> [WORK ITEM]:
For the entries below, repeat exactly each line starting with the one that contains "Valine 102 to tyrosine, among" and going on through the one that contains "11. What happens", and no others.

=== DATA ===

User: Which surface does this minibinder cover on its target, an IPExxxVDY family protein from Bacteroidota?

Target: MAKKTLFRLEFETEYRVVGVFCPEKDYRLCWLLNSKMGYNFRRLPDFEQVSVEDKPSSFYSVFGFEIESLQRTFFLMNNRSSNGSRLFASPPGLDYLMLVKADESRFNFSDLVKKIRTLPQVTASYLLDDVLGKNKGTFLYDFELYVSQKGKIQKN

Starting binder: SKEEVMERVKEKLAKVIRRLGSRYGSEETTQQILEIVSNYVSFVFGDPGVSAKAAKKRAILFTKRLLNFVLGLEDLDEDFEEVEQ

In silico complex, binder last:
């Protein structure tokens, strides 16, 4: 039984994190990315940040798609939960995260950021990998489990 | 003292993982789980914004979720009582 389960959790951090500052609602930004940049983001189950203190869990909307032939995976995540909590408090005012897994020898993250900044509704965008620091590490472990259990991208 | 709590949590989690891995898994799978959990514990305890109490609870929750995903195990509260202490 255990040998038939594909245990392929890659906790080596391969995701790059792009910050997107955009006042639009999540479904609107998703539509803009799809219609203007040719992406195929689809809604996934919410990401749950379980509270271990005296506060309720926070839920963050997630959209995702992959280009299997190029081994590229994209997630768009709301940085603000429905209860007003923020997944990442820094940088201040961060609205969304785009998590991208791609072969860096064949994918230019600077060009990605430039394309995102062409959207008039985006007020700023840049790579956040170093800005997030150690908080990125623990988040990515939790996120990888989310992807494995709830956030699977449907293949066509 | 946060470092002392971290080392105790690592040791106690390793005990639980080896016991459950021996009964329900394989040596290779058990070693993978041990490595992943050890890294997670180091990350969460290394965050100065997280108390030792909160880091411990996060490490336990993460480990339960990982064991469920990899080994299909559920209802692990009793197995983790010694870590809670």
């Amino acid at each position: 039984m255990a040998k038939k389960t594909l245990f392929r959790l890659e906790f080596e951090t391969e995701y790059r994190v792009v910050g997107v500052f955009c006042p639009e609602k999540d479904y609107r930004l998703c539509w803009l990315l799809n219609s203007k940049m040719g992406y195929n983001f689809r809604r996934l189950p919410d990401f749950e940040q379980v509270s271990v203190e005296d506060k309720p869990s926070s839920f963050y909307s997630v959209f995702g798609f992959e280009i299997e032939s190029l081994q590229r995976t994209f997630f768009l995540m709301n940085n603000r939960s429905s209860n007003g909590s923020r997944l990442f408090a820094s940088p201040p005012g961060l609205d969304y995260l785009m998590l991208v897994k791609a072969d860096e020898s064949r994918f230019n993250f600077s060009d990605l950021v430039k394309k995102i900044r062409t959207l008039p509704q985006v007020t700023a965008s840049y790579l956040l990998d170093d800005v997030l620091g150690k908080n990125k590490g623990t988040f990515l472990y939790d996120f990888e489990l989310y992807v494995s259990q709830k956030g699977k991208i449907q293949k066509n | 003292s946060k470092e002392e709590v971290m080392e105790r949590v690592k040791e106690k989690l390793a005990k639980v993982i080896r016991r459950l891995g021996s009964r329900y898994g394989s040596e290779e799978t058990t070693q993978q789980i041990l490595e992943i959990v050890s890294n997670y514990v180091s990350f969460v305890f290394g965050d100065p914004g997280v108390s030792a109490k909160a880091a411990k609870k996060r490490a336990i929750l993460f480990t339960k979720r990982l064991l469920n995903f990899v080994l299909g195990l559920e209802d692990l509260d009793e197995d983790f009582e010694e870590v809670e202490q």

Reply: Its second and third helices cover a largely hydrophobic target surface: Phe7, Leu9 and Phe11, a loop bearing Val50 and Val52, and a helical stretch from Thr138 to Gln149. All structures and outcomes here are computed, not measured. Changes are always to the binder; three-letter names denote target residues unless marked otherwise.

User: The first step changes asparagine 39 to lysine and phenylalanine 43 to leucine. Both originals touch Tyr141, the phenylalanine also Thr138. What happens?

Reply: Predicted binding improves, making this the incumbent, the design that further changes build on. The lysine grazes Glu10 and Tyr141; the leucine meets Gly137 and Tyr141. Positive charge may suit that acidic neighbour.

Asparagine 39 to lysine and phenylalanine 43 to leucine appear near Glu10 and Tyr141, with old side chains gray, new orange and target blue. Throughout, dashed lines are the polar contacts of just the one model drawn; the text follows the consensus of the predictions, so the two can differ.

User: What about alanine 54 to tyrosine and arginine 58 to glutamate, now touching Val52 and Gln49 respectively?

===
=== DATA ===

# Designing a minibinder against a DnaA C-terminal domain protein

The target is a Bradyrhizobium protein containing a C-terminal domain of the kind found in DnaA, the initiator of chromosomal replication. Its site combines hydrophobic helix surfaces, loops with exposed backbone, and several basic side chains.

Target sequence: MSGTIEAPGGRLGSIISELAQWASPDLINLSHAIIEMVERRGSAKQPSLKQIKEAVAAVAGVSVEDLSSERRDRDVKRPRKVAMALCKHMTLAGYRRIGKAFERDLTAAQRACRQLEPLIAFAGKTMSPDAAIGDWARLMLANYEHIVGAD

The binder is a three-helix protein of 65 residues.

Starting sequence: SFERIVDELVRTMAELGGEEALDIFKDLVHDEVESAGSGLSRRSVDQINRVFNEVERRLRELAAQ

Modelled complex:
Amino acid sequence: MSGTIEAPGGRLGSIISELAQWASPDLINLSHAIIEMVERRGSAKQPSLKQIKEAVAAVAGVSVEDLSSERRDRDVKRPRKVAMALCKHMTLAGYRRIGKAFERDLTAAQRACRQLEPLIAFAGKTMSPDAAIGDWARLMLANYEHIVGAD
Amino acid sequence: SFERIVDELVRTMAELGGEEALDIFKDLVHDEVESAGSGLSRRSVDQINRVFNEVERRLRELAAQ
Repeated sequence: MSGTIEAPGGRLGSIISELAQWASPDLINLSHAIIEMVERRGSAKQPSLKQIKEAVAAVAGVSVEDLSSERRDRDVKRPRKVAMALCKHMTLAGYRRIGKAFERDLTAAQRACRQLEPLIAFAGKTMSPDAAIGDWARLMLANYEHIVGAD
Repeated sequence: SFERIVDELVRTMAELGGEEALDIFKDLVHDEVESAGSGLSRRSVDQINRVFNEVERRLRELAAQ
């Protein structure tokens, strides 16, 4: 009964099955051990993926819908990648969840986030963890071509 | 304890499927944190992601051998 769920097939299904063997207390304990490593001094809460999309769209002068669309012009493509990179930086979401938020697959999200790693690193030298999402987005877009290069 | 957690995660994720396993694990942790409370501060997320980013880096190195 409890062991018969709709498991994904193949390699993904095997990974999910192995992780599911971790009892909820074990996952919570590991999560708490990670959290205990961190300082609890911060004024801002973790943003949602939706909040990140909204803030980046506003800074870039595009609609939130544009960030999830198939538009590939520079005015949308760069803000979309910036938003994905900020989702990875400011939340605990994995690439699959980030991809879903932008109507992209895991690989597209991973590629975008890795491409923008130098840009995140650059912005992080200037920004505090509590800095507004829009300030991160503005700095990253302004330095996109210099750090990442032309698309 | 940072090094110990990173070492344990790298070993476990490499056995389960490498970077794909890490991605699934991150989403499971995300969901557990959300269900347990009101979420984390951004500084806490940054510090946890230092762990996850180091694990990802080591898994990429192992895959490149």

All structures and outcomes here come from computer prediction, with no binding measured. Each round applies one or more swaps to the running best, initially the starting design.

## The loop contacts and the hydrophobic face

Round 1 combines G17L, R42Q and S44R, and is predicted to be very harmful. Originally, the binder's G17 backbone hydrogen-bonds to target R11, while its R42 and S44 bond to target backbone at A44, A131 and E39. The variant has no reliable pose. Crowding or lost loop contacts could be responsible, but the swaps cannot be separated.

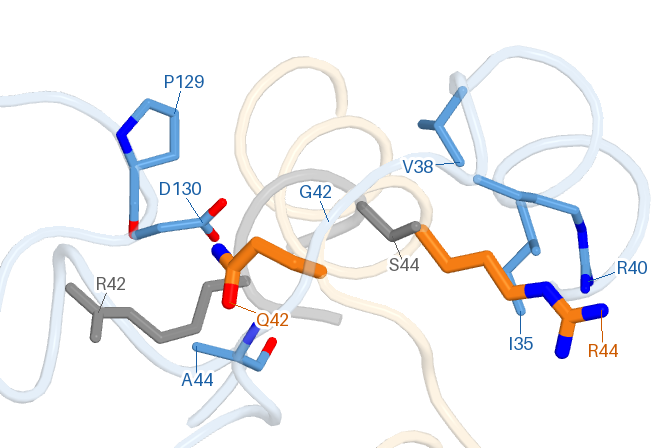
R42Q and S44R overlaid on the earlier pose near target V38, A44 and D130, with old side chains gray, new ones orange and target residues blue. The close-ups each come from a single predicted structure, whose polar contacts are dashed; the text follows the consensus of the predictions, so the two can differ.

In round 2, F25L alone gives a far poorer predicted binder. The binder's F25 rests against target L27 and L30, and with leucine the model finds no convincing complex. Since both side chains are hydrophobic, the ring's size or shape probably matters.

===
=== DATA ===

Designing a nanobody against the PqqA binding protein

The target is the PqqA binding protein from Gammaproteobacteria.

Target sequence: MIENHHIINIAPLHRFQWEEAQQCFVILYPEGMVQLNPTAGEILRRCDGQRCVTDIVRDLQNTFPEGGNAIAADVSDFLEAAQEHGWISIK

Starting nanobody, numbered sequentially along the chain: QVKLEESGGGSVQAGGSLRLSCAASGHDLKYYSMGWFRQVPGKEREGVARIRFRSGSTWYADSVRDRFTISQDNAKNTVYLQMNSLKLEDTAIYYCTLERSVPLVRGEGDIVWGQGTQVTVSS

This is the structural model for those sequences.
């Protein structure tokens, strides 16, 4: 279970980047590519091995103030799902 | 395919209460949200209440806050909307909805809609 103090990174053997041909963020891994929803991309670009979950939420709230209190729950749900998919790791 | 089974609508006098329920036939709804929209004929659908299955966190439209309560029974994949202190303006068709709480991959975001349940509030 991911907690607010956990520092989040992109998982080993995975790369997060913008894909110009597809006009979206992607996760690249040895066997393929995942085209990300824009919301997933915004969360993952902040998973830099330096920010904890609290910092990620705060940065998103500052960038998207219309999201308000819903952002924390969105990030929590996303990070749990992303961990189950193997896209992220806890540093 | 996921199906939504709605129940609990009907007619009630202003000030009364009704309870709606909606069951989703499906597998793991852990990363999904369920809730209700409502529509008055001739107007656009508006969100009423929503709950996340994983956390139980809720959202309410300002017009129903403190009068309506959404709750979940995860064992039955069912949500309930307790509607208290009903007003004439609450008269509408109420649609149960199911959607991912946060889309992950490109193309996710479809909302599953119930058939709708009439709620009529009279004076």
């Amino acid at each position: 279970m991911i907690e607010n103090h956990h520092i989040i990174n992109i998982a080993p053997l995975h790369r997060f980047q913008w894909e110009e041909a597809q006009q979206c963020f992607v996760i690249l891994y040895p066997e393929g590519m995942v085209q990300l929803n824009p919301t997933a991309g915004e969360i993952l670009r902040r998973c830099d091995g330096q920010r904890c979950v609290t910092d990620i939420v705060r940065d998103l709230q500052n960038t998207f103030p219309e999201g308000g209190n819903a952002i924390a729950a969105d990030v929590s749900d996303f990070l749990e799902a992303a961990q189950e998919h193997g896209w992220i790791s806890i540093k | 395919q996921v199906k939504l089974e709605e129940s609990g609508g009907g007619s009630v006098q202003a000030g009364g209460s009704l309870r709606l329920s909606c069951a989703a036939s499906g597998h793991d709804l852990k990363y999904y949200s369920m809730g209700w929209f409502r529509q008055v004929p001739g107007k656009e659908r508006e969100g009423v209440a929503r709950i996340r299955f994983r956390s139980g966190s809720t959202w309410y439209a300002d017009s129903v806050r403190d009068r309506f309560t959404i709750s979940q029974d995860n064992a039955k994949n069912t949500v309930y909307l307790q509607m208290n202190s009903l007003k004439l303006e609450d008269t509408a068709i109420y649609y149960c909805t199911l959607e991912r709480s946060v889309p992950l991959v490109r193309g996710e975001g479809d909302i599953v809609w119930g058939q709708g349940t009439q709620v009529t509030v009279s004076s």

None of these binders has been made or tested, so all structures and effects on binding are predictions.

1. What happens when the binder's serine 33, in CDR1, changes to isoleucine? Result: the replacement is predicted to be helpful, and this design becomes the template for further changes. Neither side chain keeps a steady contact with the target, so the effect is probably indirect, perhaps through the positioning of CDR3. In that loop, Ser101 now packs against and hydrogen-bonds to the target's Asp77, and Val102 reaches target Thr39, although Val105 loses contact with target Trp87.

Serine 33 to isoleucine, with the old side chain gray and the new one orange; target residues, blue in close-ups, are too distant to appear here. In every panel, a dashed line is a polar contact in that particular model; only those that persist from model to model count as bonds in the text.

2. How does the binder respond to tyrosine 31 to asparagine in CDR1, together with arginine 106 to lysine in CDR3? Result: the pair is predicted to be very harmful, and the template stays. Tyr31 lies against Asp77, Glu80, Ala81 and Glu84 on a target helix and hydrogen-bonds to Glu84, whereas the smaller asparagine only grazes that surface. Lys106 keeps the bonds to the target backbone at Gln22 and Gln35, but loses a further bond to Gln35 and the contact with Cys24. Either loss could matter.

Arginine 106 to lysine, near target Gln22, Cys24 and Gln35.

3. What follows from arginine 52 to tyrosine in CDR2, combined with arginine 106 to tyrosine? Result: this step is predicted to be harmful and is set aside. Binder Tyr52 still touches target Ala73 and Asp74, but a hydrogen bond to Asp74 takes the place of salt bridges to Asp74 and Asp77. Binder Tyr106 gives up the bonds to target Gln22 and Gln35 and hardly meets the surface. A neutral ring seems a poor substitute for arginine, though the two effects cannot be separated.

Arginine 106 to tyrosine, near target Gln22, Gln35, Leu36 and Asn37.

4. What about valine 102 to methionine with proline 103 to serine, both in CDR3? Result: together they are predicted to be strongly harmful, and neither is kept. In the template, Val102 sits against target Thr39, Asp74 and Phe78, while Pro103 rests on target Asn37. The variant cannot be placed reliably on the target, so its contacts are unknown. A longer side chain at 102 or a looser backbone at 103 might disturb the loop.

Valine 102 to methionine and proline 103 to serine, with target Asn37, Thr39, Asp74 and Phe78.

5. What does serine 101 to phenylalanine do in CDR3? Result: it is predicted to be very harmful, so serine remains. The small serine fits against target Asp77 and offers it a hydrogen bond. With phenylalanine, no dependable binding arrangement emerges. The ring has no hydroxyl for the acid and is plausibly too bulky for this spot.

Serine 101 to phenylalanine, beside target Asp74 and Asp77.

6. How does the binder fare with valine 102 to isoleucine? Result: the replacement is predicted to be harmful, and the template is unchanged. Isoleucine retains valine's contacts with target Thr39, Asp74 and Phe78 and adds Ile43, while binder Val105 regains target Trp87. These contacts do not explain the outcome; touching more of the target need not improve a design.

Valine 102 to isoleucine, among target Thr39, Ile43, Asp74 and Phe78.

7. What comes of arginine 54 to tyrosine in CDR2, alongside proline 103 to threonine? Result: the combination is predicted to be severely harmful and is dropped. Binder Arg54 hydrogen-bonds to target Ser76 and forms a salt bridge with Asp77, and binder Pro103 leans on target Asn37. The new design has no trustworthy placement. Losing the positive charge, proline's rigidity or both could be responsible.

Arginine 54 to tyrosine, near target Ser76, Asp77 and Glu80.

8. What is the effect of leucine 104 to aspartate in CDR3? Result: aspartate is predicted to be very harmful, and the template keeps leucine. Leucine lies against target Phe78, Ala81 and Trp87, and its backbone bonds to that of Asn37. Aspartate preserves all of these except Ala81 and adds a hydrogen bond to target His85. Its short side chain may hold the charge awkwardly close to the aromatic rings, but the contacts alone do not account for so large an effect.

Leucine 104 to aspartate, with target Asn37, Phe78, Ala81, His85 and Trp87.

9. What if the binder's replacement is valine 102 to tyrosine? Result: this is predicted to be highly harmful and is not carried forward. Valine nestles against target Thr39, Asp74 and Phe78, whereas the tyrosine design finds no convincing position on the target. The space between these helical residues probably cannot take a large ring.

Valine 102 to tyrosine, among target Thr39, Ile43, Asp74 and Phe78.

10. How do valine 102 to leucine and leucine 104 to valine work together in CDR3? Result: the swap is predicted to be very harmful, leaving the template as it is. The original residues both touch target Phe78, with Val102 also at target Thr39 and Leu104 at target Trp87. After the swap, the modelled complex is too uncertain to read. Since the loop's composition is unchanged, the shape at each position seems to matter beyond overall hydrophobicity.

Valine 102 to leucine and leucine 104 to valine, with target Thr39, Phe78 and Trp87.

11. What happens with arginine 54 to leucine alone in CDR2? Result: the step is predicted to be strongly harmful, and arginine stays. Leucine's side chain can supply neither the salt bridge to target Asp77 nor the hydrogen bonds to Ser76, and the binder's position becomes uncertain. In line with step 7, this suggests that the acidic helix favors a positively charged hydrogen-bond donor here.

===

> [EXERCISE RESPONSE]:
Valine 102 to tyrosine, among target Thr39, Ile43, Asp74 and Phe78.

10. How do valine 102 to leucine and leucine 104 to valine work together in CDR3? Result: the swap is predicted to be very harmful, leaving the template as it is. The original residues both touch target Phe78, with Val102 also at target Thr39 and Leu104 at target Trp87. After the swap, the modelled complex is too uncertain to read. Since the loop's composition is unchanged, the shape at each position seems to matter beyond overall hydrophobicity.

Valine 102 to leucine and leucine 104 to valine, with target Thr39, Phe78 and Trp87.

11. What happens with arginine 54 to leucine alone in CDR2? Result: the step is predicted to be strongly harmful, and arginine stays. Leucine's side chain can supply neither the salt bridge to target Asp77 nor the hydrogen bonds to Ser76, and the binder's position becomes uncertain. In line with step 7, this suggests that the acidic helix favors a positively charged hydrogen-bond donor here.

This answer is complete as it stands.